[Extracted records]
· · ·

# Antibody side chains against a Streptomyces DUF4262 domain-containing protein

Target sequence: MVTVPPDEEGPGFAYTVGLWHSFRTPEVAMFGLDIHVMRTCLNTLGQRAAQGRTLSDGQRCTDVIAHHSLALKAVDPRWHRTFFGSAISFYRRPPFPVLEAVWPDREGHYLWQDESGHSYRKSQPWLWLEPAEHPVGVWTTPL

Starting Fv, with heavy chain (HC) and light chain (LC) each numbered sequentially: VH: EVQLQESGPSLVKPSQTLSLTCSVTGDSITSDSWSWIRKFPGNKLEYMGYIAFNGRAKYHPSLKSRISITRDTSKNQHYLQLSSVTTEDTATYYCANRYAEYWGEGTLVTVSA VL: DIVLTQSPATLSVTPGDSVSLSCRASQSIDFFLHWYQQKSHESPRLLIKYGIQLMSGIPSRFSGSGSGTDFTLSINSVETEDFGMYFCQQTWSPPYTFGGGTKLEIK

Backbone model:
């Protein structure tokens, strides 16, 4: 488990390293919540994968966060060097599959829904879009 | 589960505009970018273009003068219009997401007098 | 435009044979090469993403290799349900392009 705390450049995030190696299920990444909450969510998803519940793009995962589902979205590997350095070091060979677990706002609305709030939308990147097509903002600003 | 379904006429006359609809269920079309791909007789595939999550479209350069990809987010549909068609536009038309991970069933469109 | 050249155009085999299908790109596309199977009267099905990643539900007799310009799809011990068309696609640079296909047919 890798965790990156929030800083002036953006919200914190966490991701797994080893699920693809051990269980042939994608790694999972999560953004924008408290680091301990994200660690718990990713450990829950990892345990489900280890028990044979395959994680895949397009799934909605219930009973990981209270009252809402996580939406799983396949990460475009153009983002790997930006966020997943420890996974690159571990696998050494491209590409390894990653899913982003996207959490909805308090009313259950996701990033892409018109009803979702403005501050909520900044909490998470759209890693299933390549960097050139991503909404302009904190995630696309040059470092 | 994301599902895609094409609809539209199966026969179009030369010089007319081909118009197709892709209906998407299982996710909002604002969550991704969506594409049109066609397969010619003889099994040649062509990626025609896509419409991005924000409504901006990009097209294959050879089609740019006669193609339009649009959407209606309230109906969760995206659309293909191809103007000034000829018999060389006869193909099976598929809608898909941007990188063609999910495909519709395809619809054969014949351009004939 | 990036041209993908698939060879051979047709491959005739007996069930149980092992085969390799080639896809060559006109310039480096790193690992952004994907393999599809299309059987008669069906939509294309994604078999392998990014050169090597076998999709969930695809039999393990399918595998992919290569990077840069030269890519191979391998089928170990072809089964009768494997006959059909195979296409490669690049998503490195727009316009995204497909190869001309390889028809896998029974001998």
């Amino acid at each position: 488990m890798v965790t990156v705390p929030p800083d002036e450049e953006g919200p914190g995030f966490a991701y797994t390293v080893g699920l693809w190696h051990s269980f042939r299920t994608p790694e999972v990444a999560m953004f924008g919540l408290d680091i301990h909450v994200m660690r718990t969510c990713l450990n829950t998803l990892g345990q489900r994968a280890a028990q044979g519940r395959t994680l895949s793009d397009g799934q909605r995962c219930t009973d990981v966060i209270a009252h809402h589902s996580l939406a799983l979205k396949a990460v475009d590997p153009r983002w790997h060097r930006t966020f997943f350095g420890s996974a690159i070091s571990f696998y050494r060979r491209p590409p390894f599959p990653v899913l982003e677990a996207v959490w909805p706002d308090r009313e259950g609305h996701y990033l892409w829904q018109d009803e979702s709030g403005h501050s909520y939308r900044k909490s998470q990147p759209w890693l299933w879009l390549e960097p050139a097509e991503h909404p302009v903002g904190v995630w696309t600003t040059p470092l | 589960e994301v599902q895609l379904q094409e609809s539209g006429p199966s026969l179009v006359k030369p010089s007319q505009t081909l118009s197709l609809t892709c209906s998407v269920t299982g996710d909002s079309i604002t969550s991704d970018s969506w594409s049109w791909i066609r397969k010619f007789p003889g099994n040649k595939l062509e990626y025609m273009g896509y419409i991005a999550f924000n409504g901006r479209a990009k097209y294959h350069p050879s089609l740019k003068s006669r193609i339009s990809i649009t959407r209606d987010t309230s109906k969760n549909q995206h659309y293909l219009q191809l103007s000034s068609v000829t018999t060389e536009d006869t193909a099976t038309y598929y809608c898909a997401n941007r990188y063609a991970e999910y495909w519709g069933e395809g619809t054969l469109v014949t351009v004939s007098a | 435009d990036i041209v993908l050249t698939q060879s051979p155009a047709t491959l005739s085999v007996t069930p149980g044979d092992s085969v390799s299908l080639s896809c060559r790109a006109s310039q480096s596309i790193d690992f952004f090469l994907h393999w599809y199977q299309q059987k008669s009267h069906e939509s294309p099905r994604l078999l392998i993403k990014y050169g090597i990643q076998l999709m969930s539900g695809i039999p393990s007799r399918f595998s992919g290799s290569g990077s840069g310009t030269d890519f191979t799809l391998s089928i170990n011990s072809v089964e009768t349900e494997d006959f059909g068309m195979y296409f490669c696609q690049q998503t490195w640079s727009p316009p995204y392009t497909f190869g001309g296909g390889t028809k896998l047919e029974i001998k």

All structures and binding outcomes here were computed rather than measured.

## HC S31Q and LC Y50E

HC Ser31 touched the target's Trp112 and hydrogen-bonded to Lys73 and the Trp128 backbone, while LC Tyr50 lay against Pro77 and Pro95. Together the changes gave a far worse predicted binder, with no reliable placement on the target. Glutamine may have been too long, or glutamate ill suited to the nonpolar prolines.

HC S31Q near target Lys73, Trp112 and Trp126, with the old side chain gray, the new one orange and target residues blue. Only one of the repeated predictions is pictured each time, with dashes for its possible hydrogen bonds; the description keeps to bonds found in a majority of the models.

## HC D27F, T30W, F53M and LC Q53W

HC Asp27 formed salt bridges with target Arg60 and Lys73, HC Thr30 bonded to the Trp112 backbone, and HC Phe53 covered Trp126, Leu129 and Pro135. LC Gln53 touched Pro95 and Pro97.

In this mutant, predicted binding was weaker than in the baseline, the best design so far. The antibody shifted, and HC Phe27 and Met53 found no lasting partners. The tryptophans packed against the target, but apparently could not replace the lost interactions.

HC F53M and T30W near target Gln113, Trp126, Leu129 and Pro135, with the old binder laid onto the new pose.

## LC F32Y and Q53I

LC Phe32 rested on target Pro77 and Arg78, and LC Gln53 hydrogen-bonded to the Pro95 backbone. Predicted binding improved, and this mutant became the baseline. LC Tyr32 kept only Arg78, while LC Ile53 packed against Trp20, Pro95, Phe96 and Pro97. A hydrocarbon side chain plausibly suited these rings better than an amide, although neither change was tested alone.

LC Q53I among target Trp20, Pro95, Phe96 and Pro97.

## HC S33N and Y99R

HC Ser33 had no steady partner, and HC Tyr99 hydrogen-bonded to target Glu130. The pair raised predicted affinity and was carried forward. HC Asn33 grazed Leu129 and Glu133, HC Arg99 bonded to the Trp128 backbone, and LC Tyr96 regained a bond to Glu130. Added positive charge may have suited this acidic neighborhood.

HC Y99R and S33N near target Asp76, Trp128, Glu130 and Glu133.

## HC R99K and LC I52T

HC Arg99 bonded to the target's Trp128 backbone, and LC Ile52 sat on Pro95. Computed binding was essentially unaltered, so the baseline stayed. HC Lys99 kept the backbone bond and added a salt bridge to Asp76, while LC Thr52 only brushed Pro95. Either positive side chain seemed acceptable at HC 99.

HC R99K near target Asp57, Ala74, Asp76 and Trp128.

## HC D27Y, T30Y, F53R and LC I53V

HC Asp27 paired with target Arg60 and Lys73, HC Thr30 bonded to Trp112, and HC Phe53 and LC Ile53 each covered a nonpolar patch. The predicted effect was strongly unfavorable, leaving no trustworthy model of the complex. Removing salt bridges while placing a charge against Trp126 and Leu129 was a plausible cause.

· · ·

With the line holding "LC Q53I among" as the first and the line holding "## HC D27Y, T30Y, F53R and LC I53V" as the last, set down that range of the entries above exactly, and nothing else.

LC Q53I among target Trp20, Pro95, Phe96 and Pro97.

## HC S33N and Y99R

HC Ser33 had no steady partner, and HC Tyr99 hydrogen-bonded to target Glu130. The pair raised predicted affinity and was carried forward. HC Asn33 grazed Leu129 and Glu133, HC Arg99 bonded to the Trp128 backbone, and LC Tyr96 regained a bond to Glu130. Added positive charge may have suited this acidic neighborhood.

HC Y99R and S33N near target Asp76, Trp128, Glu130 and Glu133.

## HC R99K and LC I52T

HC Arg99 bonded to the target's Trp128 backbone, and LC Ile52 sat on Pro95. Computed binding was essentially unaltered, so the baseline stayed. HC Lys99 kept the backbone bond and added a salt bridge to Asp76, while LC Thr52 only brushed Pro95. Either positive side chain seemed acceptable at HC 99.

HC R99K near target Asp57, Ala74, Asp76 and Trp128.

## HC D27Y, T30Y, F53R and LC I53V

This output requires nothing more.